Lamprecht: „Immer mehr Daten[2] belegen, dass Lungenkrebs-Screenings zu einer Senkung der Lungenkrebs-Sterblichkeit führen. Mittels regelmäßig durchgeführter Low-Dose-Computertomographie-Untersuchungen wird Lungenkrebs nämlich wesentlich häufiger schon in frühen Erkrankungs-Stadien entdeckt, in denen fast immer noch eine Heilung möglich ist. Die Lungenkrebs-Sterblichkeit bei Risikogruppen konnte so in einem Beobachtungszeitraum von zehn Jahren um bis zu 20% gesenkt werden, bei Frauen sogar um 40-60%.“

Neben der primären Prävention der Erkrankung, zu der in erster Linie ein Rauchstopp gehört, aber überhaupt Awareness für die Themen Lungengesundheit und Bedeutung sauberer Luft, bedarf es daher auch einer Verbesserung der Möglichkeiten der Früherkennung, so ÖGP-Vizepräsident Lamprecht, und weiter: „Daher ist es erklärtes Ziel der ÖGP, in den nächsten Jahren eine Verbesserung der Früherkennung zu erreichen.“

Wie kann ein solches Früherkennungs- und Vorsorgeprogramm aussehen?

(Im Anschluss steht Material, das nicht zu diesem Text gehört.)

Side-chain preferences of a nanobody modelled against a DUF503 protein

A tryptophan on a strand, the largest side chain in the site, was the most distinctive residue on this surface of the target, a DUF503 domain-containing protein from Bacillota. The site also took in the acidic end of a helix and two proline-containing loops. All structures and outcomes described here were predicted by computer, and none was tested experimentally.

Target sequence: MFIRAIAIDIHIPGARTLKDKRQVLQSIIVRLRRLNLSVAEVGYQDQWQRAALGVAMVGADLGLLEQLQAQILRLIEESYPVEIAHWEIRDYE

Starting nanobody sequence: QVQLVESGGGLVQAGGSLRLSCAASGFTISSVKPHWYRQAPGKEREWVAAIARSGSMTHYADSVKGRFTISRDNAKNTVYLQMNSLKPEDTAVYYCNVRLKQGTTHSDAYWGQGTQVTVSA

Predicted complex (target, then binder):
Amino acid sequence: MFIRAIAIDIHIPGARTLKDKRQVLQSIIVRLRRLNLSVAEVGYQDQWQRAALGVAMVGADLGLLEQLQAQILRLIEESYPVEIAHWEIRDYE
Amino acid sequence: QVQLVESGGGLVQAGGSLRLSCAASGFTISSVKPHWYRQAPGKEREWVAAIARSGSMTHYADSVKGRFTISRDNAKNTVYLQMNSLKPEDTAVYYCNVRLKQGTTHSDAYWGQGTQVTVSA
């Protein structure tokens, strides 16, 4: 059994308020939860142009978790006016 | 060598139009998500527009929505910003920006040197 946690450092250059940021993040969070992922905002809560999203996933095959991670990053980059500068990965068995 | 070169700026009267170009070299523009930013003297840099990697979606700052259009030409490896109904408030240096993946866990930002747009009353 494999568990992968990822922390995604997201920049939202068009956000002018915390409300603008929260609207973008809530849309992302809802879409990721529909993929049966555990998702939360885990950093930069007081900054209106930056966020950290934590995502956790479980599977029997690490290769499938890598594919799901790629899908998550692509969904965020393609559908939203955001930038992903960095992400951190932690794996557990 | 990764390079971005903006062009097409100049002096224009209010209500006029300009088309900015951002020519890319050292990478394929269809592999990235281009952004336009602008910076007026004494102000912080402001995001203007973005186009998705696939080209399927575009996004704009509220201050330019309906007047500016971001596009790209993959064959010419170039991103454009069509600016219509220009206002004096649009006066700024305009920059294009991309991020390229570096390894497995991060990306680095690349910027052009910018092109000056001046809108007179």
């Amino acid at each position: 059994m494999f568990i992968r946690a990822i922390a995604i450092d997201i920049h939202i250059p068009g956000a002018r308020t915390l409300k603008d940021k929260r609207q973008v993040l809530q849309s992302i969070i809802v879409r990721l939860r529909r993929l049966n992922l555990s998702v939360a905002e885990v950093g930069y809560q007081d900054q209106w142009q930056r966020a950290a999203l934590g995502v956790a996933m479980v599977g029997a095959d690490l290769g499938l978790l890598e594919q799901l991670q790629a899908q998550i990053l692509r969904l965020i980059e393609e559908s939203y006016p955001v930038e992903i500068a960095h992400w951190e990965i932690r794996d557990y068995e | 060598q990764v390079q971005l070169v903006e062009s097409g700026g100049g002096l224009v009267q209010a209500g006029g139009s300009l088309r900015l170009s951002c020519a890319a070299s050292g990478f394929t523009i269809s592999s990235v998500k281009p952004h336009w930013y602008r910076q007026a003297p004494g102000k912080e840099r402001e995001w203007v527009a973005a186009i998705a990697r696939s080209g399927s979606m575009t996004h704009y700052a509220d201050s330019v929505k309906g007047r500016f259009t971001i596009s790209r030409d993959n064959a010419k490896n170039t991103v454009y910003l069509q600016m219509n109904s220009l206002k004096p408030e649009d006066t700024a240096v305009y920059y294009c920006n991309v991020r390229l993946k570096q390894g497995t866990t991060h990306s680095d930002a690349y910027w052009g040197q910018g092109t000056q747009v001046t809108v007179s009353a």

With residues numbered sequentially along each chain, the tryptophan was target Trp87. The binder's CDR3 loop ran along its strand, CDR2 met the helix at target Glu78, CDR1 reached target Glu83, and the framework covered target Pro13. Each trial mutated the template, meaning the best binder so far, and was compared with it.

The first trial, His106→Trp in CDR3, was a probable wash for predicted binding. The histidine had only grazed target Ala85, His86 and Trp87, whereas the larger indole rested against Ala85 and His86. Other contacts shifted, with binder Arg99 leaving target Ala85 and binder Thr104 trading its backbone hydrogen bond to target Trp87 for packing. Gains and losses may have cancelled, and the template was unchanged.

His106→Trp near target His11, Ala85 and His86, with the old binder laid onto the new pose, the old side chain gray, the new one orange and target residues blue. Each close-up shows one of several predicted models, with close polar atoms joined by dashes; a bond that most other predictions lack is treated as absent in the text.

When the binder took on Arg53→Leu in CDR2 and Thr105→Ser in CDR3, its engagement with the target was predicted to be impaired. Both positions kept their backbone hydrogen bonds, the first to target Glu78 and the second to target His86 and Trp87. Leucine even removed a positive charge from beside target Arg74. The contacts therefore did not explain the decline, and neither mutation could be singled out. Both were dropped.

Primärprävention. „Eine umfassende Lungenkrebsvorsorge muss Initiativen zur Raucherentwöhnung bzw. zur Rauchprävention beinhalten. Die Primärprävention, also der Verzicht auf das Rauchen, wird im Zusammenhang mit Lungenkrebs und Lungengesundheit immer unverändert wichtig bleiben.“

Screening. Risikogruppen werden regelmäßig einer Low-Dose-Computertomographie-Untersuchung unterzogen. Lamprecht: „Risikogruppen sind in erster Linie durch ihr Alter definiert und ob sie einer Belastung durch inhalative Noxen ausgesetzt waren, also Raucher*innen waren oder sind.“

Behandlungspfad. Je nach Untersuchungsbefund erfolgt ein standardisiertes und leitlinienkonformes Vorgehen. Im Falle eines tatsächlich verdächtigen Befundes erfolgen eine rasche definitive Abklärung und eine maßgeschneiderte Behandlung.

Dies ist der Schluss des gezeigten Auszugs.